Was paradox klingt, ist übrigens reine Mathematik: Wenn nur gestanden wird, kommt zwar nicht der eilige Einzelne schneller hoch, am Ende aber geht es für alle insgesamt rascher. Weil der Rückstau der Steher, die sich rechts einreihen, vermieden wird, und weil die Treppe in der gleichen Zeit mehr Menschen transportiert. In London gab es dazu schon Tests, die, nun ja, mittelmäßig ankamen. "Wir stellen uns an. Wir essen nicht den letzten Keks. Und auf der Rolltreppe stehen wir rechts. Die linke Seite ist reserviert für Leute, die es eilig haben", schrieb der Guardian. Die Londoner Verkehrsgesellschaft bot all ihren Charme auf und ließ an Rolltreppen Lieder wie "Stand by me" und "I'm still standing" abspielen, trotzdem ignorierten viele Passagiere die Regel knallhart.

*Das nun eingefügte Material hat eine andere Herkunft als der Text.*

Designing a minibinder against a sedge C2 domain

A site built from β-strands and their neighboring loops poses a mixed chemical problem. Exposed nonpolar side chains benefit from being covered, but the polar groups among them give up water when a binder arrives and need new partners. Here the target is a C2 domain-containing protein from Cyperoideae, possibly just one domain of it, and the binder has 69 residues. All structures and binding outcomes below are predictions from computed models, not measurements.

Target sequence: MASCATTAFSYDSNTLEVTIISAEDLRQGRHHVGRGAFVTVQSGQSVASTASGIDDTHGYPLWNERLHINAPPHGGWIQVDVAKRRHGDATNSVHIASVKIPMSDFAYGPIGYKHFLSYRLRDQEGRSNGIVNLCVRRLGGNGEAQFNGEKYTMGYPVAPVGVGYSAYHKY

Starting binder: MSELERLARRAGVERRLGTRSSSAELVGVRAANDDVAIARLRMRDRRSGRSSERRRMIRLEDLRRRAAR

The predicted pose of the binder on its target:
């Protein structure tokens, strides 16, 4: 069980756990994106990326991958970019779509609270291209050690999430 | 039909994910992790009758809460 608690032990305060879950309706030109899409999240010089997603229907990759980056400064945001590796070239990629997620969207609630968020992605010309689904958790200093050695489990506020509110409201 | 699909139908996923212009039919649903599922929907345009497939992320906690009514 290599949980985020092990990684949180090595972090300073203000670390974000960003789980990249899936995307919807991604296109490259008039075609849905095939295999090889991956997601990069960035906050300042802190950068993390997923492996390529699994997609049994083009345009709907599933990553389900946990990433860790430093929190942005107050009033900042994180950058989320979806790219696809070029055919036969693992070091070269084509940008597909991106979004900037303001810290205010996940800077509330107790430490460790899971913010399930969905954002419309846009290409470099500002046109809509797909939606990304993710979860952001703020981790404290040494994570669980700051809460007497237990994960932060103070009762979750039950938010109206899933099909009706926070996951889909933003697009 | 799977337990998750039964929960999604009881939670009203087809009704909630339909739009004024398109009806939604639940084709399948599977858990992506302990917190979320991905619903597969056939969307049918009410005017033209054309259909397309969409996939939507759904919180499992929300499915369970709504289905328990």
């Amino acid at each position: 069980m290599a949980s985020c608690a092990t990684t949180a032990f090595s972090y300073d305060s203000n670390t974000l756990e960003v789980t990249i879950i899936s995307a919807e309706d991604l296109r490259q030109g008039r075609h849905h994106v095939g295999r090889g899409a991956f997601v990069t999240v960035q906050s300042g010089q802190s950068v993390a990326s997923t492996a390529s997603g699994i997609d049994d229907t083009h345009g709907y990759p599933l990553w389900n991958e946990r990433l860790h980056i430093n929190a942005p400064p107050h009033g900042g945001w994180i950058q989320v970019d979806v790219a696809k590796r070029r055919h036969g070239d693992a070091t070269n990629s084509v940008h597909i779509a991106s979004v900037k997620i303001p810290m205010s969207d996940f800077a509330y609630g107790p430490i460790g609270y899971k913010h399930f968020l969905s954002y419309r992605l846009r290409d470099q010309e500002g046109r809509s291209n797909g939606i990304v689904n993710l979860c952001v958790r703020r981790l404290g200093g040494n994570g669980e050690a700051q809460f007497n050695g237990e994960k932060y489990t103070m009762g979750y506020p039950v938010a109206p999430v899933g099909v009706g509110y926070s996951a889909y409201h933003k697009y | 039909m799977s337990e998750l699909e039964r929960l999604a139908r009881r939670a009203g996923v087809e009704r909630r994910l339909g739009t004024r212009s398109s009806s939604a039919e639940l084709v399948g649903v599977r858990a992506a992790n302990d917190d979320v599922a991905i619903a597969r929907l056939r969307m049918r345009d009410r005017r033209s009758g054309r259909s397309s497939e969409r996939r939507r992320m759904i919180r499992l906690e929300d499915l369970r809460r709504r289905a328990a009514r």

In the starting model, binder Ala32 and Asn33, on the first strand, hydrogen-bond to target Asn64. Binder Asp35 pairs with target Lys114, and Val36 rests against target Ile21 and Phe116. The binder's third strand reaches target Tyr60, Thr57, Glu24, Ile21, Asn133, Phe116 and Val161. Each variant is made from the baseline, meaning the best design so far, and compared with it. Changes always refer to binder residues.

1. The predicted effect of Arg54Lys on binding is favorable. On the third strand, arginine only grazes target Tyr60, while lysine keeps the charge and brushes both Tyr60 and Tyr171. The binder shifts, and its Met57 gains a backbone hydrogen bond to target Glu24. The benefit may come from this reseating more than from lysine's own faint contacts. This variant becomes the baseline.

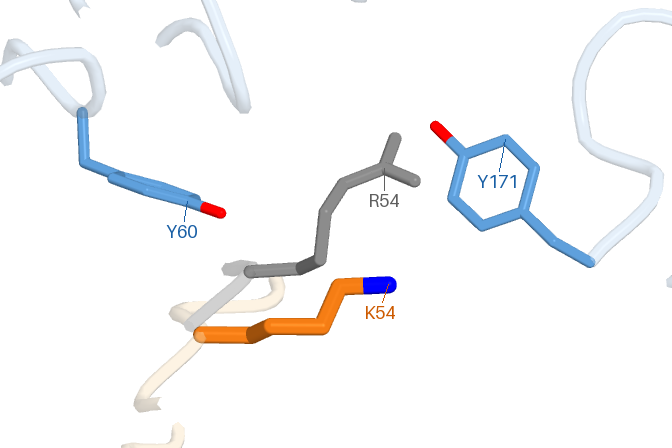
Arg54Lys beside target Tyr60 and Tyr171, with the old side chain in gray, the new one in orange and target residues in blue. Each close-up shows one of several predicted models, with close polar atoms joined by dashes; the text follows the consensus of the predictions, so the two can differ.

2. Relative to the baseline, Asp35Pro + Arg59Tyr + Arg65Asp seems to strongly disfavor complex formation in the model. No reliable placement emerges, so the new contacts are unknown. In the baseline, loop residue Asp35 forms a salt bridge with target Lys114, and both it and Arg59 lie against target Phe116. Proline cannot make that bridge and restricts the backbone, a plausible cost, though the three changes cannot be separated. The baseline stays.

Und die Münchner Fahrgäste? Tun es bei einer viertelstündigen Beobachtung an einem Morgen um halb neun den Londonern gleich. Nur ab und zu bemerkt jemand den Aufkleber, guckt etwas verwirrt und läuft dann links die Treppe hoch. "Der Mensch ist eben ein Gewohnheitstier", sagt MVG-Sprecher Korte. Dabei würde die Umsetzung der Empfehlung auch den Treppen zugutekommen. Die Techniker stellten bei der Wartung regelmäßig fest, "dass die rechte Seite mehr belastet ist". Ein bisschen mehr Gleichgewicht, es täte auch den Rolltreppen gut.